OJK berharap bahwa dengan tindakan keras ini, transaksi judi online di perbankan Indonesia dapat ditekan, dan nasabah semakin sadar akan hak dan kewajiban mereka, serta lebih berhati-hati dalam melakukan transaksi keuangan. Langkah ini juga diharapkan dapat memperkuat sistem keuangan Indonesia dari ancaman tindak kejahatan siber yang semakin canggih dan beragam.

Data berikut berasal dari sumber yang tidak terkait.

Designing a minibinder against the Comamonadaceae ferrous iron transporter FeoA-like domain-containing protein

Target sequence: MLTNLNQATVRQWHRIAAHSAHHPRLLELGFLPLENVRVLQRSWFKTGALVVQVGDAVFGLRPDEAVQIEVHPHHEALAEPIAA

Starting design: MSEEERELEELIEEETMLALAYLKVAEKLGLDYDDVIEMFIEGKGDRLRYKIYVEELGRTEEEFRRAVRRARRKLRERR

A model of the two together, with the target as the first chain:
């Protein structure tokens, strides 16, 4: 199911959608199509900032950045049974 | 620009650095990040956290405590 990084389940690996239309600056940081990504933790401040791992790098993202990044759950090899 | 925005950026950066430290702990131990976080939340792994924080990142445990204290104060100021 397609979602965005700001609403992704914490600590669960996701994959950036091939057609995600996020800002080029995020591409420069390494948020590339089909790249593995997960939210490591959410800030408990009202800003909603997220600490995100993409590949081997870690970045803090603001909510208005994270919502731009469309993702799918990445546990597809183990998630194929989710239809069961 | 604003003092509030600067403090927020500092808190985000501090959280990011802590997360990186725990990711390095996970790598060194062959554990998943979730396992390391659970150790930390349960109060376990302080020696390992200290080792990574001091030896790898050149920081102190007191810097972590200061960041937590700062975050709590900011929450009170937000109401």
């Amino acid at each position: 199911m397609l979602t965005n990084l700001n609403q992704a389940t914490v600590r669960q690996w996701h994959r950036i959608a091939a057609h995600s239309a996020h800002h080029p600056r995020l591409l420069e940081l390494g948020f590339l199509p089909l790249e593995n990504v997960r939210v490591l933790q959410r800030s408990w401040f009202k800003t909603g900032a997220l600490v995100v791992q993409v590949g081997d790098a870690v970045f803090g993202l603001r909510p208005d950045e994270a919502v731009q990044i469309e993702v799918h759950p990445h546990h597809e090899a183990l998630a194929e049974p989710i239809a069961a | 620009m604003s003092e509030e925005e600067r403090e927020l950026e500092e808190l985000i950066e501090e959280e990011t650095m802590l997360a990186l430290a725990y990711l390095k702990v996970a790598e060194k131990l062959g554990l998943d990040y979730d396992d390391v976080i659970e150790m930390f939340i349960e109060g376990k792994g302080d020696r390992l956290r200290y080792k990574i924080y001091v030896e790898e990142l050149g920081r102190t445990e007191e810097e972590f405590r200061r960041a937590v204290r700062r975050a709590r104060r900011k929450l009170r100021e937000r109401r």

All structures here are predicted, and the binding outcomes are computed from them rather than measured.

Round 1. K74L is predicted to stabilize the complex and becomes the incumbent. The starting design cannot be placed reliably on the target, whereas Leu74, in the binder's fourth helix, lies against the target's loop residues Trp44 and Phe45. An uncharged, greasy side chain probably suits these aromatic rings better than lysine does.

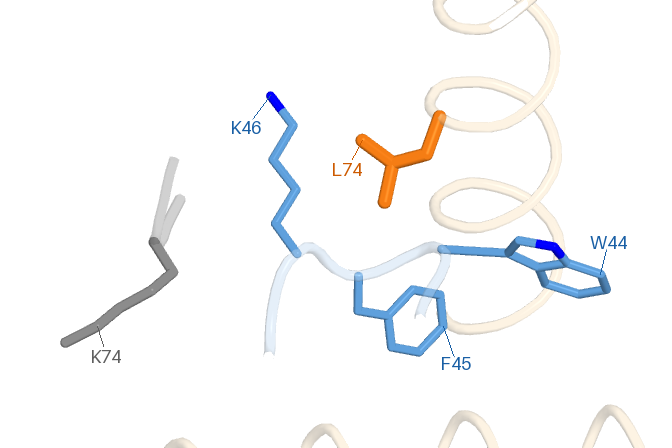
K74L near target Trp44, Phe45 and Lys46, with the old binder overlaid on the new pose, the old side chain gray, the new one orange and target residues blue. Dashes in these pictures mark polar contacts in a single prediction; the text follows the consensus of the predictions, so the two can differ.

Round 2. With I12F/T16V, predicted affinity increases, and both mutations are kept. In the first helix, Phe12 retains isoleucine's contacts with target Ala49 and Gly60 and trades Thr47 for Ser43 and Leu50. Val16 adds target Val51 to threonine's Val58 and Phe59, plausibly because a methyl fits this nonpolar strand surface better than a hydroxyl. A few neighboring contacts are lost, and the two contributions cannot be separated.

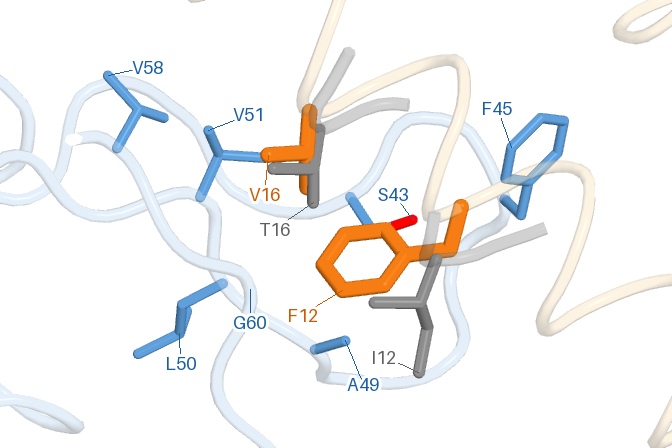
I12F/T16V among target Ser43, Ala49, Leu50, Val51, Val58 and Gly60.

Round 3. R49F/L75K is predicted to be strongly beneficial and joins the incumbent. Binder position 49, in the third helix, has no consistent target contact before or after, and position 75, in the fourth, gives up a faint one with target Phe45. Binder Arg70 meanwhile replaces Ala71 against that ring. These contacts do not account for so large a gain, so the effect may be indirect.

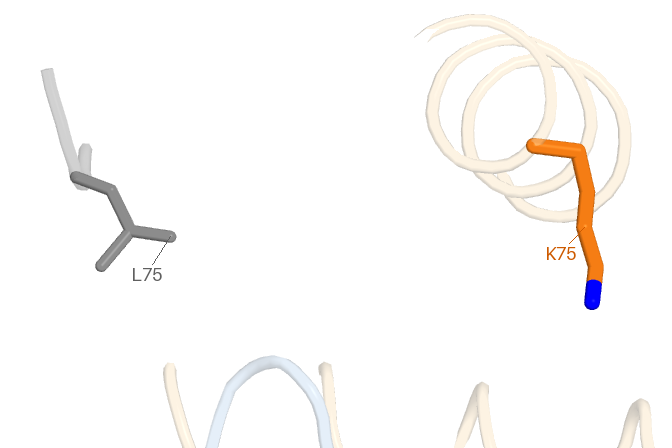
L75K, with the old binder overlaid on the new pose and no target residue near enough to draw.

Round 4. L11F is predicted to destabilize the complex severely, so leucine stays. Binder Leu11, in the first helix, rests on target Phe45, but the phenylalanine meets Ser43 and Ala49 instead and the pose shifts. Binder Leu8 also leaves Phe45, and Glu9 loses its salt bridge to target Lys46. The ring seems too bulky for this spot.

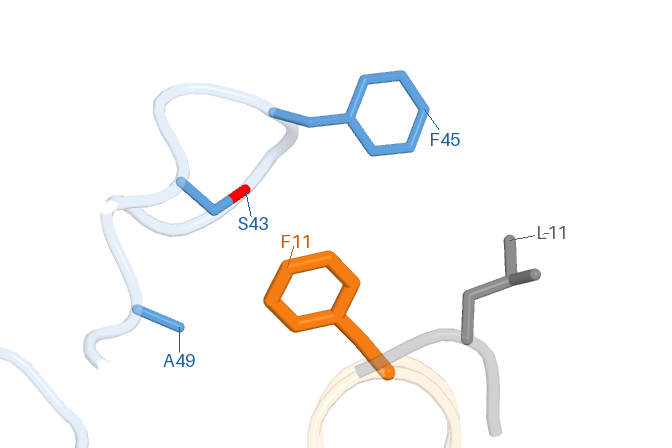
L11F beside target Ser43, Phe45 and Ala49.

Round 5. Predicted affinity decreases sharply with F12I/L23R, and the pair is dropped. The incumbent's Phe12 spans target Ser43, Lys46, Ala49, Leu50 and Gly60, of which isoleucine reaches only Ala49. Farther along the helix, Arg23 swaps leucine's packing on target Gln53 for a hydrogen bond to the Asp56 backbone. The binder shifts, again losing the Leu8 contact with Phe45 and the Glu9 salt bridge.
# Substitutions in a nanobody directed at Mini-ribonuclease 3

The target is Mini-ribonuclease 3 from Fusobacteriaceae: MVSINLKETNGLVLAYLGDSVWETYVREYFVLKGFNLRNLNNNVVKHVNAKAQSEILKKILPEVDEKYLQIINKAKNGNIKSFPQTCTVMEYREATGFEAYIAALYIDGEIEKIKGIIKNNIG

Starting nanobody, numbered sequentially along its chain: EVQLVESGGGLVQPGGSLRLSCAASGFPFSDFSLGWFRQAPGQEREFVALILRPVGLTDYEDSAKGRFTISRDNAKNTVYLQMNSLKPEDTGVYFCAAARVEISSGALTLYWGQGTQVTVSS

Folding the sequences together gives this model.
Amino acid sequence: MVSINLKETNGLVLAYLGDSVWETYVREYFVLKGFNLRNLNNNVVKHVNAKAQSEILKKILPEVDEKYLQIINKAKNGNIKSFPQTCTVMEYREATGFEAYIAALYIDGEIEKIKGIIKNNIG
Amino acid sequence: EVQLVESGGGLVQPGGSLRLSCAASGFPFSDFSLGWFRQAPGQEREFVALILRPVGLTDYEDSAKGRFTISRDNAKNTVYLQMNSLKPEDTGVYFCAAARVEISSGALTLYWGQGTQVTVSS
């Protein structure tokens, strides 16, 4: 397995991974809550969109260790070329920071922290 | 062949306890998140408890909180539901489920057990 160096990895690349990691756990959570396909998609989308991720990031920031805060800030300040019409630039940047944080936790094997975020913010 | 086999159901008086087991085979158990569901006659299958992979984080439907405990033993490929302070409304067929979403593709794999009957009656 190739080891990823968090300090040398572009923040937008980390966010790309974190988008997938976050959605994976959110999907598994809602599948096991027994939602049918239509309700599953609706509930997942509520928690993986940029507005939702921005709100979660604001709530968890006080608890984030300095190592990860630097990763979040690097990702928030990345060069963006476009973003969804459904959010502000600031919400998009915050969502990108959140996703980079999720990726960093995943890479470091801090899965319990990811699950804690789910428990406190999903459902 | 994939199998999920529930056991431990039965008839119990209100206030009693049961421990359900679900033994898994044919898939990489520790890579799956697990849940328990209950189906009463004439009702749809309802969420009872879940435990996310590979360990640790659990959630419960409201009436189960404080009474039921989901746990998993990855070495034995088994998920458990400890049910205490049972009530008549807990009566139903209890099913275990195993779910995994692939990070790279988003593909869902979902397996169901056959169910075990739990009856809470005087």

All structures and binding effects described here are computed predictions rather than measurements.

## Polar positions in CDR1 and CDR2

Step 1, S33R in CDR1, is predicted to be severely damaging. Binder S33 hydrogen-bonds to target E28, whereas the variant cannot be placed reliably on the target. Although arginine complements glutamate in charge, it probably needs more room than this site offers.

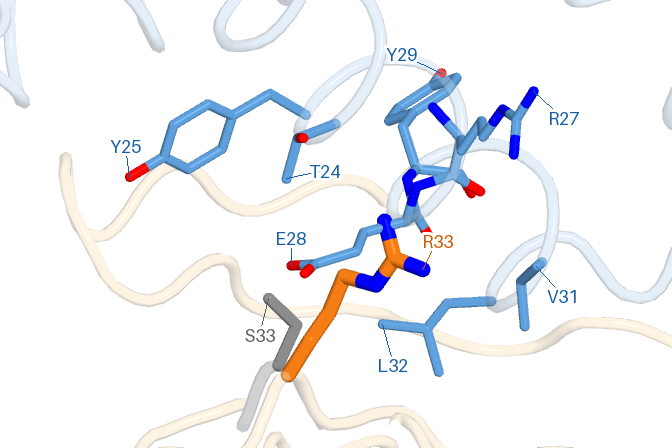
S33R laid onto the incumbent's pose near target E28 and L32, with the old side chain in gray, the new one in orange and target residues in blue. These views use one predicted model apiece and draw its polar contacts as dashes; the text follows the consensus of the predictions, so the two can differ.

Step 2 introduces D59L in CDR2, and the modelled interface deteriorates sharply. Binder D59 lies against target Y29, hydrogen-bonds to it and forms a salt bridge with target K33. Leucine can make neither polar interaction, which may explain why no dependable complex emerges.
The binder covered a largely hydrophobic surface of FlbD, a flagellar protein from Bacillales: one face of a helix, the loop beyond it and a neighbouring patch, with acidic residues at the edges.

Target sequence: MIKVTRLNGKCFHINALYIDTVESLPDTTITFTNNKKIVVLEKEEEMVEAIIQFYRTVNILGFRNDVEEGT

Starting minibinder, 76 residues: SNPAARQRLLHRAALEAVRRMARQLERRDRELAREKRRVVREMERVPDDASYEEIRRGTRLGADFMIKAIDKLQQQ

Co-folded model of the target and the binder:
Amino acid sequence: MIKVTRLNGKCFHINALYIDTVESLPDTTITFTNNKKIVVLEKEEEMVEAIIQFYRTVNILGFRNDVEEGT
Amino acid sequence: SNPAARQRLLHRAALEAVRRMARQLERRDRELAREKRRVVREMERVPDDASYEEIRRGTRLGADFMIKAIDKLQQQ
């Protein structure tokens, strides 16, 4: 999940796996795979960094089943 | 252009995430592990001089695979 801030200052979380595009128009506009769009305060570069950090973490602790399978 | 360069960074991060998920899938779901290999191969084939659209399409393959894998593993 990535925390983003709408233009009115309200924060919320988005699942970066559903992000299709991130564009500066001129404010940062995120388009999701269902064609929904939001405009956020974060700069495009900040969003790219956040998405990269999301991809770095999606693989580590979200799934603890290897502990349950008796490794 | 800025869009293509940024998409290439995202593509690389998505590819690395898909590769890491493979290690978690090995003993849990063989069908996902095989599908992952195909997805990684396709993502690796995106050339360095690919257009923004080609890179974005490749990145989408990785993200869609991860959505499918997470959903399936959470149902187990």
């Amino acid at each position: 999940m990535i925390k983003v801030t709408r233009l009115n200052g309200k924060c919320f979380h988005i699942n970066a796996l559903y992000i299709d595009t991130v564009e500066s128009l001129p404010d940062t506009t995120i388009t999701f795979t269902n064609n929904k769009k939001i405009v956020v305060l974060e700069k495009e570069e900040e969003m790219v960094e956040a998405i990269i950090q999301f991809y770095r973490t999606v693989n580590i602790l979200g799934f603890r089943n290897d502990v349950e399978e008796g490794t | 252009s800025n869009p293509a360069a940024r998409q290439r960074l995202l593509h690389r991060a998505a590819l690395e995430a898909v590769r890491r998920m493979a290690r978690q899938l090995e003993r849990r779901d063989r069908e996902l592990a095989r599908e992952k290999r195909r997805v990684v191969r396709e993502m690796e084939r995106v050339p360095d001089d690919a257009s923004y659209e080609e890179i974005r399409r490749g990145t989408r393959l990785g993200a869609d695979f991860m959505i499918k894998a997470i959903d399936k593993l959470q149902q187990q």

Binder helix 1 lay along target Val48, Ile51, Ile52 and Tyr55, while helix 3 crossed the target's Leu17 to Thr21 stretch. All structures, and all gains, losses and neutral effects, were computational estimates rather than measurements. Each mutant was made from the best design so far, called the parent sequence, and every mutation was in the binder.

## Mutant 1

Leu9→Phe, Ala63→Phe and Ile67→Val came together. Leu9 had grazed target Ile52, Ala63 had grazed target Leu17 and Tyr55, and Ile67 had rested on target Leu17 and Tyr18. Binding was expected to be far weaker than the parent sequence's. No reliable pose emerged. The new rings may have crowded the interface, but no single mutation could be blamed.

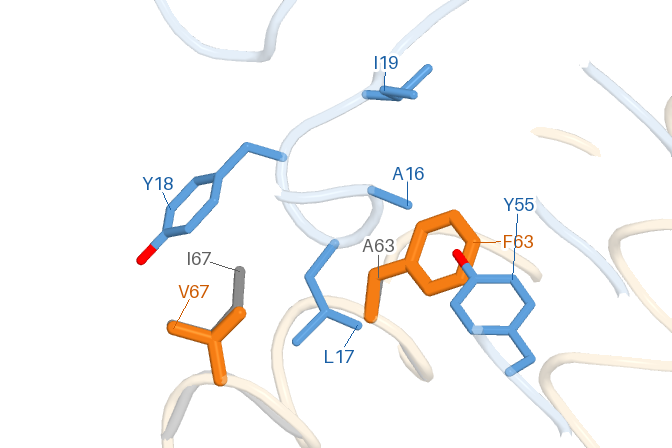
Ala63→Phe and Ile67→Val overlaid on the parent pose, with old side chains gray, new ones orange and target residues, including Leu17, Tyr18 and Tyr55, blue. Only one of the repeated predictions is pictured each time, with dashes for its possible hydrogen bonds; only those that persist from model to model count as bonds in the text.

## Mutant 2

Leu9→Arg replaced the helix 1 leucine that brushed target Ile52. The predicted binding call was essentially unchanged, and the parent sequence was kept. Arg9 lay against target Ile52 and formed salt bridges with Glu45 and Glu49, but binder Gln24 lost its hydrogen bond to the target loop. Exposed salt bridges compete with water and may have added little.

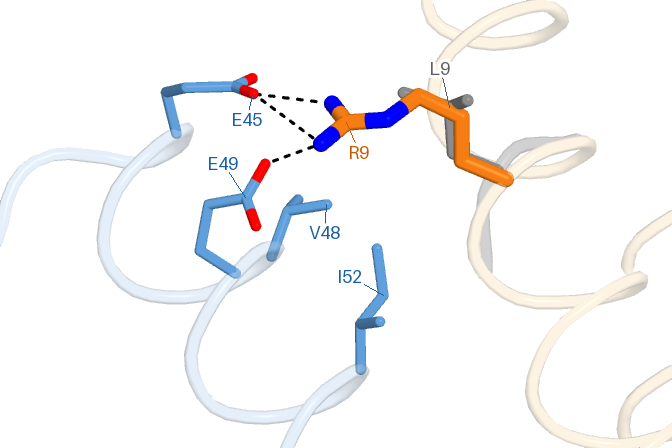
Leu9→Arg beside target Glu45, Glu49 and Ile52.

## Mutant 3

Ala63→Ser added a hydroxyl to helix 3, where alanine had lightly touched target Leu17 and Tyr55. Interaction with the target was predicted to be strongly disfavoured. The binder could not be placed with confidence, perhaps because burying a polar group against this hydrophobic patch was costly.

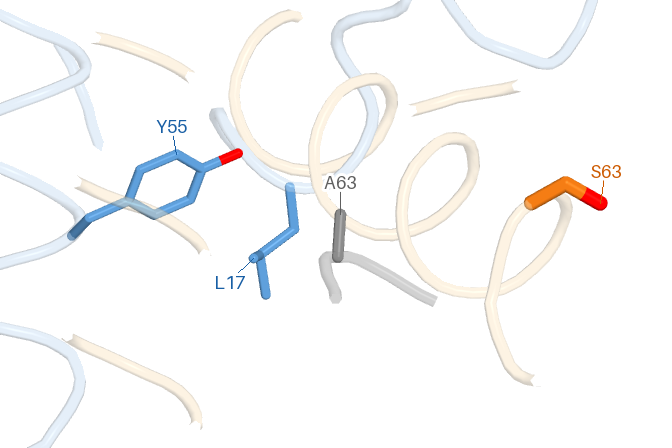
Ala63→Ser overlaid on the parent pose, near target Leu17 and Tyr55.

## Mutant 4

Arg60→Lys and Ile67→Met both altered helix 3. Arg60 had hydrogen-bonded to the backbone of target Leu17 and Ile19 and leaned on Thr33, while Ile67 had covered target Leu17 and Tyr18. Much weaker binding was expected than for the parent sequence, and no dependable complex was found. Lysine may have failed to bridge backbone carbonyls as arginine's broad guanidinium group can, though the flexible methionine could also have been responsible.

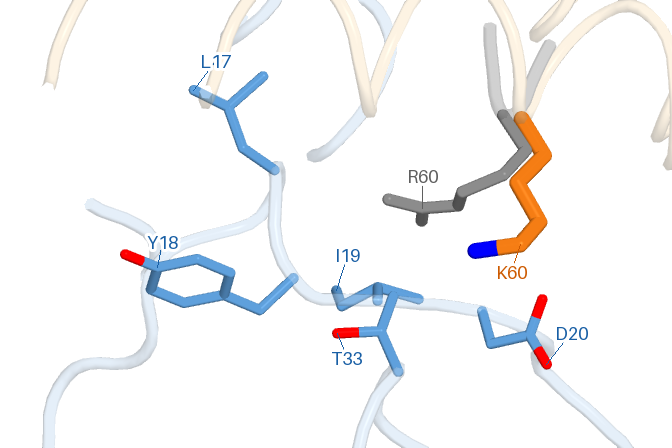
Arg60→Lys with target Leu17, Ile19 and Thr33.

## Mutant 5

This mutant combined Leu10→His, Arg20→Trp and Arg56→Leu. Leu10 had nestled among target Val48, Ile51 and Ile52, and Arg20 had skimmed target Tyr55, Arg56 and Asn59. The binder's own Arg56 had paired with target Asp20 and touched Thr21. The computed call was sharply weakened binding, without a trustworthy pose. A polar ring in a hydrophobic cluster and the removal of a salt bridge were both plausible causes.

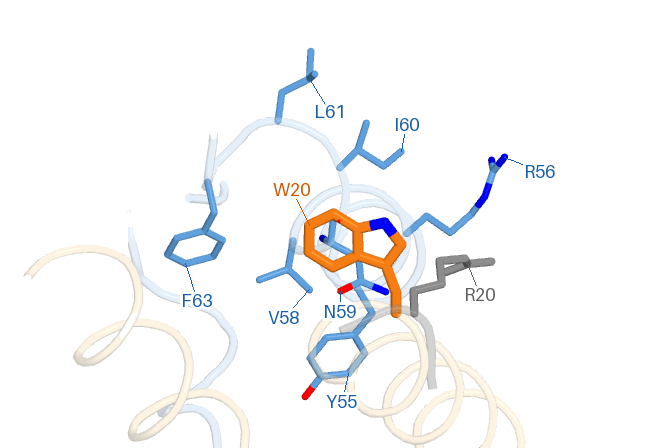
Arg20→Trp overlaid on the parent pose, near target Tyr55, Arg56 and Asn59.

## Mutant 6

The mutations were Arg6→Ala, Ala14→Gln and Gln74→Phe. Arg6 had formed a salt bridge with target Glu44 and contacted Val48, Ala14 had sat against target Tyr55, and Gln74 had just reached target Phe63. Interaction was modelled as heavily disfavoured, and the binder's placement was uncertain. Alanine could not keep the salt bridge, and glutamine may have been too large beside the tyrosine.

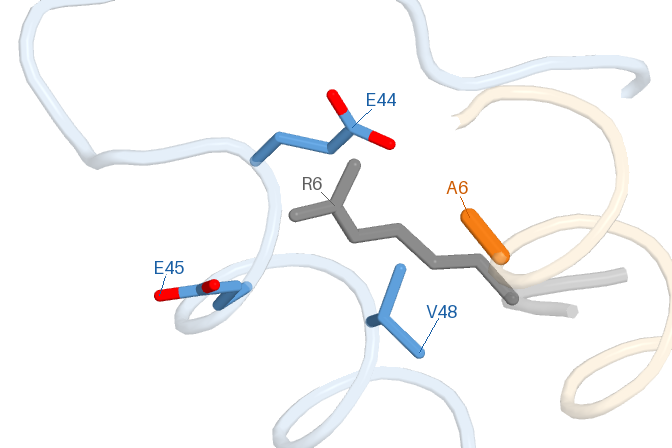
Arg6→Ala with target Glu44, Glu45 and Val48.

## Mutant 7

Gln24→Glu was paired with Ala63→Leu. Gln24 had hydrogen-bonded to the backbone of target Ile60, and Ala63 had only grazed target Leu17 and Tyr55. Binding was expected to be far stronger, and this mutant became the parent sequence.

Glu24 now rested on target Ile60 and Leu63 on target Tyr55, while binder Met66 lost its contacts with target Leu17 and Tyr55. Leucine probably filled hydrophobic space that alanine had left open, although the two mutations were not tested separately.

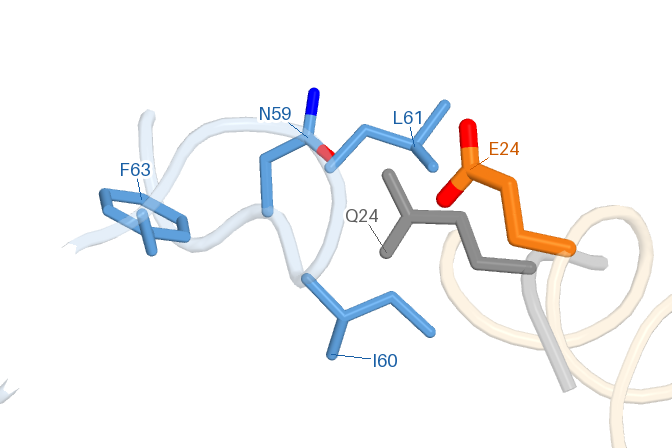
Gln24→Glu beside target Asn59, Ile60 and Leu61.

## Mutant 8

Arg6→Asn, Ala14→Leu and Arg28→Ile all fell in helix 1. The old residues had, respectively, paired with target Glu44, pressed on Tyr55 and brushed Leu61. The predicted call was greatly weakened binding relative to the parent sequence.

Ke depannya, OJK akan terus memantau dan mengembangkan strategi-strategi baru untuk melindungi nasabah dan memastikan bahwa sistem keuangan Indonesia tetap aman dan terpercaya. Dengan demikian, diharapkan layanan keuangan digital di Indonesia dapat berkembang dengan lebih sehat dan memberikan manfaat yang maksimal bagi masyarakat luas.